Description of the task:
The full set of entries below, restated word for word and stripped of images, is the expected result.

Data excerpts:
BEGIN

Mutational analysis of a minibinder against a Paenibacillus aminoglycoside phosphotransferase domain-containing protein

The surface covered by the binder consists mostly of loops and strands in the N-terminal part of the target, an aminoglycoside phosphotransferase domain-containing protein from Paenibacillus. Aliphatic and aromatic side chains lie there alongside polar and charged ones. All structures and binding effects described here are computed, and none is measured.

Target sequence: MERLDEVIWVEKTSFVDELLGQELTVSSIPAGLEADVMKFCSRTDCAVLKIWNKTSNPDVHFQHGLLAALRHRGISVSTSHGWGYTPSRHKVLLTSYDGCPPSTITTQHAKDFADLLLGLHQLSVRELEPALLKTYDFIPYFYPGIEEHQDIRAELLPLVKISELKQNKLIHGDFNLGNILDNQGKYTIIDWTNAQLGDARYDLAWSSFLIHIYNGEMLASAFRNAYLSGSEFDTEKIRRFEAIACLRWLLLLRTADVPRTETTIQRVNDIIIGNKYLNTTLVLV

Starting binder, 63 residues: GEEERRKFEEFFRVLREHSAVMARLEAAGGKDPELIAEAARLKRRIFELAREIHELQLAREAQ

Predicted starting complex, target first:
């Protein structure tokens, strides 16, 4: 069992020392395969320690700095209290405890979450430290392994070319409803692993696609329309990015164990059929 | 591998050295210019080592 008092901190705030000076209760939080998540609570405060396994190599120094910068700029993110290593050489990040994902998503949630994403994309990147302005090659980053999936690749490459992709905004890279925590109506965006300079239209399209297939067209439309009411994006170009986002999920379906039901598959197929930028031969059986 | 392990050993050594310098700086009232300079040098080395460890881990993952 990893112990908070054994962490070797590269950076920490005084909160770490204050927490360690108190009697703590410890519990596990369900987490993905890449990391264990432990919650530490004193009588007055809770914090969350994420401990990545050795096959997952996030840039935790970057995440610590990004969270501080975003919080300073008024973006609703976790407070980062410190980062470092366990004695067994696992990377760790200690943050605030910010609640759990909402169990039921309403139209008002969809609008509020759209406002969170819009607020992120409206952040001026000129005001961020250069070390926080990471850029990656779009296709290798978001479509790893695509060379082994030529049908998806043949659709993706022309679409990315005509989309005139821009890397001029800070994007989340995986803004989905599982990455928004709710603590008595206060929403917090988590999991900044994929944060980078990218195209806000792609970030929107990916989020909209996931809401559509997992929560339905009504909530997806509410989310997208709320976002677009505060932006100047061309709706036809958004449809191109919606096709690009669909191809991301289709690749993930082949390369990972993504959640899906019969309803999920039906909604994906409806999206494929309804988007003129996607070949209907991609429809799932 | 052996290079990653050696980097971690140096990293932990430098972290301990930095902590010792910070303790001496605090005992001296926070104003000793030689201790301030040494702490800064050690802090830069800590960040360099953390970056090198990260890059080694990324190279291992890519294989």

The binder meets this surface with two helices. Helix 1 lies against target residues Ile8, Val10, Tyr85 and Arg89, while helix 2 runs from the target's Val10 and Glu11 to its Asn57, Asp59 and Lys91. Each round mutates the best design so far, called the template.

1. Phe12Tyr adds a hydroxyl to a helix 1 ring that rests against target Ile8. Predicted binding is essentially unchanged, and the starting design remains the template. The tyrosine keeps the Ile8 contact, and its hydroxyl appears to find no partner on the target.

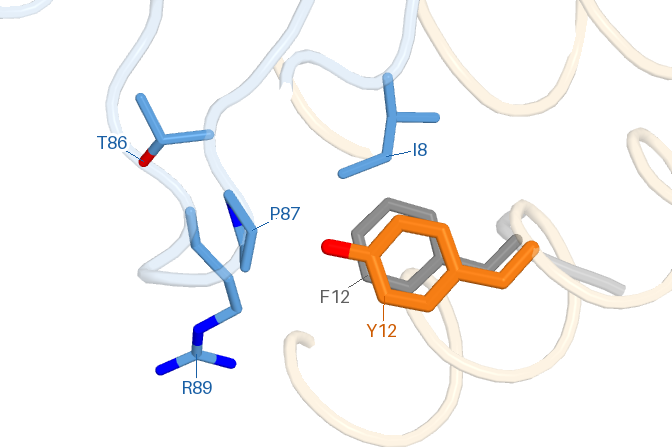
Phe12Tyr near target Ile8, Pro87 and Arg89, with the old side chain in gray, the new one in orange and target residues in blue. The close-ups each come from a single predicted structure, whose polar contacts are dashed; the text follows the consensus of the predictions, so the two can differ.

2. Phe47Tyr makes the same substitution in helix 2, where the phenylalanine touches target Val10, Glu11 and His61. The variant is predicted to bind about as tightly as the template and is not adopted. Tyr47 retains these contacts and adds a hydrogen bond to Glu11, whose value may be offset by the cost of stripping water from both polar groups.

END

The completed task:
Mutational analysis of a minibinder against a Paenibacillus aminoglycoside phosphotransferase domain-containing protein

The surface covered by the binder consists mostly of loops and strands in the N-terminal part of the target, an aminoglycoside phosphotransferase domain-containing protein from Paenibacillus. Aliphatic and aromatic side chains lie there alongside polar and charged ones. All structures and binding effects described here are computed, and none is measured.

Target sequence: MERLDEVIWVEKTSFVDELLGQELTVSSIPAGLEADVMKFCSRTDCAVLKIWNKTSNPDVHFQHGLLAALRHRGISVSTSHGWGYTPSRHKVLLTSYDGCPPSTITTQHAKDFADLLLGLHQLSVRELEPALLKTYDFIPYFYPGIEEHQDIRAELLPLVKISELKQNKLIHGDFNLGNILDNQGKYTIIDWTNAQLGDARYDLAWSSFLIHIYNGEMLASAFRNAYLSGSEFDTEKIRRFEAIACLRWLLLLRTADVPRTETTIQRVNDIIIGNKYLNTTLVLV

Starting binder, 63 residues: GEEERRKFEEFFRVLREHSAVMARLEAAGGKDPELIAEAARLKRRIFELAREIHELQLAREAQ

Predicted starting complex, target first:
């Protein structure tokens, strides 16, 4: 069992020392395969320690700095209290405890979450430290392994070319409803692993696609329309990015164990059929 | 591998050295210019080592 008092901190705030000076209760939080998540609570405060396994190599120094910068700029993110290593050489990040994902998503949630994403994309990147302005090659980053999936690749490459992709905004890279925590109506965006300079239209399209297939067209439309009411994006170009986002999920379906039901598959197929930028031969059986 | 392990050993050594310098700086009232300079040098080395460890881990993952 990893112990908070054994962490070797590269950076920490005084909160770490204050927490360690108190009697703590410890519990596990369900987490993905890449990391264990432990919650530490004193009588007055809770914090969350994420401990990545050795096959997952996030840039935790970057995440610590990004969270501080975003919080300073008024973006609703976790407070980062410190980062470092366990004695067994696992990377760790200690943050605030910010609640759990909402169990039921309403139209008002969809609008509020759209406002969170819009607020992120409206952040001026000129005001961020250069070390926080990471850029990656779009296709290798978001479509790893695509060379082994030529049908998806043949659709993706022309679409990315005509989309005139821009890397001029800070994007989340995986803004989905599982990455928004709710603590008595206060929403917090988590999991900044994929944060980078990218195209806000792609970030929107990916989020909209996931809401559509997992929560339905009504909530997806509410989310997208709320976002677009505060932006100047061309709706036809958004449809191109919606096709690009669909191809991301289709690749993930082949390369990972993504959640899906019969309803999920039906909604994906409806999206494929309804988007003129996607070949209907991609429809799932 | 052996290079990653050696980097971690140096990293932990430098972290301990930095902590010792910070303790001496605090005992001296926070104003000793030689201790301030040494702490800064050690802090830069800590960040360099953390970056090198990260890059080694990324190279291992890519294989």

The binder meets this surface with two helices. Helix 1 lies against target residues Ile8, Val10, Tyr85 and Arg89, while helix 2 runs from the target's Val10 and Glu11 to its Asn57, Asp59 and Lys91. Each round mutates the best design so far, called the template.

1. Phe12Tyr adds a hydroxyl to a helix 1 ring that rests against target Ile8. Predicted binding is essentially unchanged, and the starting design remains the template. The tyrosine keeps the Ile8 contact, and its hydroxyl appears to find no partner on the target.

Phe12Tyr near target Ile8, Pro87 and Arg89, with the old side chain in gray, the new one in orange and target residues in blue. The close-ups each come from a single predicted structure, whose polar contacts are dashed; the text follows the consensus of the predictions, so the two can differ.

2. Phe47Tyr makes the same substitution in helix 2, where the phenylalanine touches target Val10, Glu11 and His61. The variant is predicted to bind about as tightly as the template and is not adopted. Tyr47 retains these contacts and adds a hydrogen bond to Glu11, whose value may be offset by the cost of stripping water from both polar groups.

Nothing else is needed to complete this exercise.